» **Requirement**: Read the data, and whenever a line holds the word "which", report that line.

» **Exercise data**:
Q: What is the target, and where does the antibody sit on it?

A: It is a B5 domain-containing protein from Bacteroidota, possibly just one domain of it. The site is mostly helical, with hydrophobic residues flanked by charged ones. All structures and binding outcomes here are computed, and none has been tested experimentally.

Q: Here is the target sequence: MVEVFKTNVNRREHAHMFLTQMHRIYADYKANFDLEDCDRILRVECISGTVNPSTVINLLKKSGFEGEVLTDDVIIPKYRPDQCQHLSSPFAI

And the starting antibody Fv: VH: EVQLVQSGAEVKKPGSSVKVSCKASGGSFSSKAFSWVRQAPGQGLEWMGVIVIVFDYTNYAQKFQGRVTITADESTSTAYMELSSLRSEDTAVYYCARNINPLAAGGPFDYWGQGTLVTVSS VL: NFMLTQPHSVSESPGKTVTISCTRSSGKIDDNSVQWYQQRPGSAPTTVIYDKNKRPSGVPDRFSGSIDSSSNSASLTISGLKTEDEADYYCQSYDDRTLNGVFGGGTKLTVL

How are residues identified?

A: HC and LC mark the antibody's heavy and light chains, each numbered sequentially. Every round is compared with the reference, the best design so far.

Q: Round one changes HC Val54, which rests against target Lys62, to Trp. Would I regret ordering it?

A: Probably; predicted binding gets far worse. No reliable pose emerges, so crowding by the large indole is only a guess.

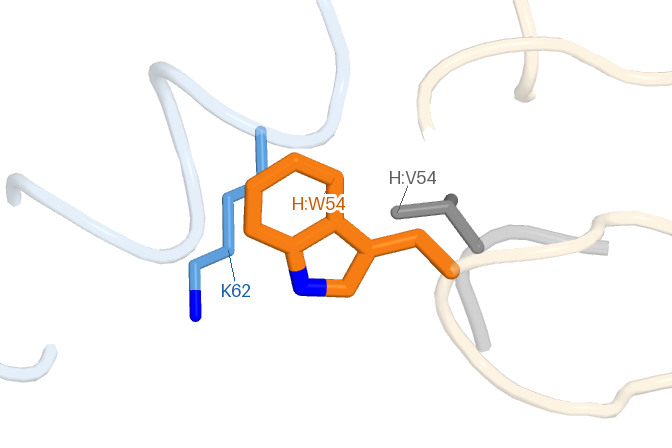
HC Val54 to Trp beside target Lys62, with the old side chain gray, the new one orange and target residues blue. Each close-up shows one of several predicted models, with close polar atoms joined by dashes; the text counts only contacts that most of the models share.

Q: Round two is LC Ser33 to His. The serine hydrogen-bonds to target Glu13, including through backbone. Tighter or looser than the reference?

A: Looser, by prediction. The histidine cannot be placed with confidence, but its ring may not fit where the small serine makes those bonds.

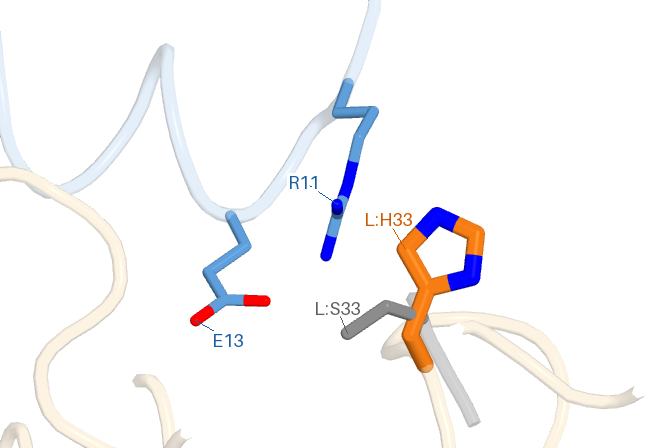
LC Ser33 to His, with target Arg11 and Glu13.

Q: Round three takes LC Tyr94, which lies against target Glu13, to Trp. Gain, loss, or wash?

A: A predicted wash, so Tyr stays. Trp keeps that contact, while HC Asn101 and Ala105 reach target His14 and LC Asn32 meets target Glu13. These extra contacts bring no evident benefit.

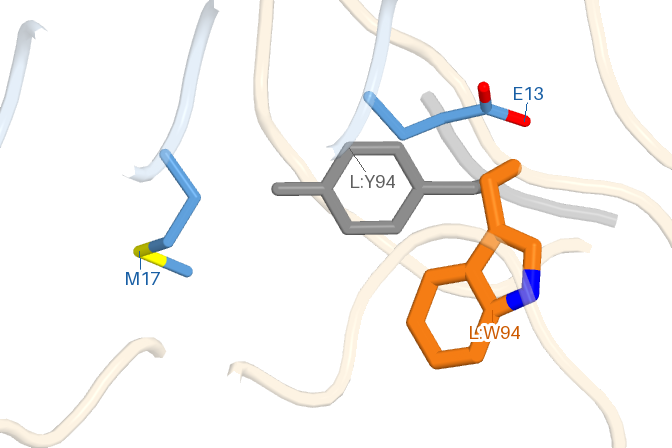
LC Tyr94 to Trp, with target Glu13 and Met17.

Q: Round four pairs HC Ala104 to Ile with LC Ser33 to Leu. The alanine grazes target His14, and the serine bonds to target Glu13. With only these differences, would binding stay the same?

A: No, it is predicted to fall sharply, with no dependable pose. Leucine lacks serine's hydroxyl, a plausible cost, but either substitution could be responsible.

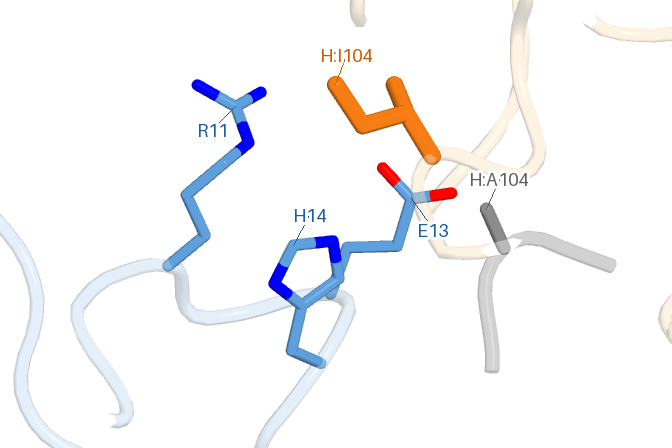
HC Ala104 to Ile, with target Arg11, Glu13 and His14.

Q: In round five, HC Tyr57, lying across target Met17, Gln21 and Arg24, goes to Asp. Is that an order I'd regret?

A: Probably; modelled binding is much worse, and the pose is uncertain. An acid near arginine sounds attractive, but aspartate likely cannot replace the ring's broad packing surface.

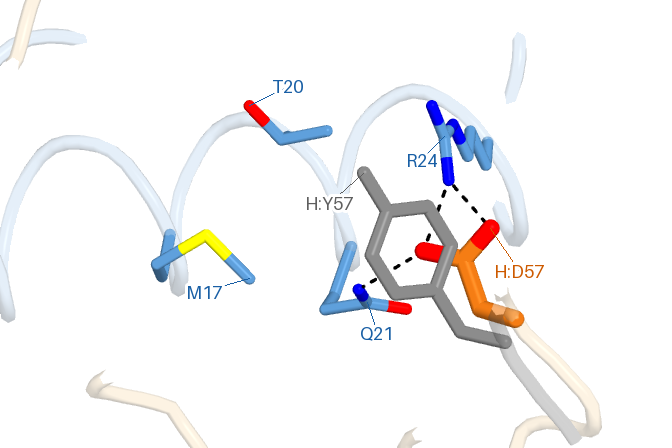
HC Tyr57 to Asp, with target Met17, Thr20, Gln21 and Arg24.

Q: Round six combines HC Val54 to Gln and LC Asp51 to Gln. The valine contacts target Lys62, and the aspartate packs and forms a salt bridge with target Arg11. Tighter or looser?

» **Task response**:
Q: Round one changes HC Val54, which rests against target Lys62, to Trp. Would I regret ordering it?
Q: Round three takes LC Tyr94, which lies against target Glu13, to Trp. Gain, loss, or wash?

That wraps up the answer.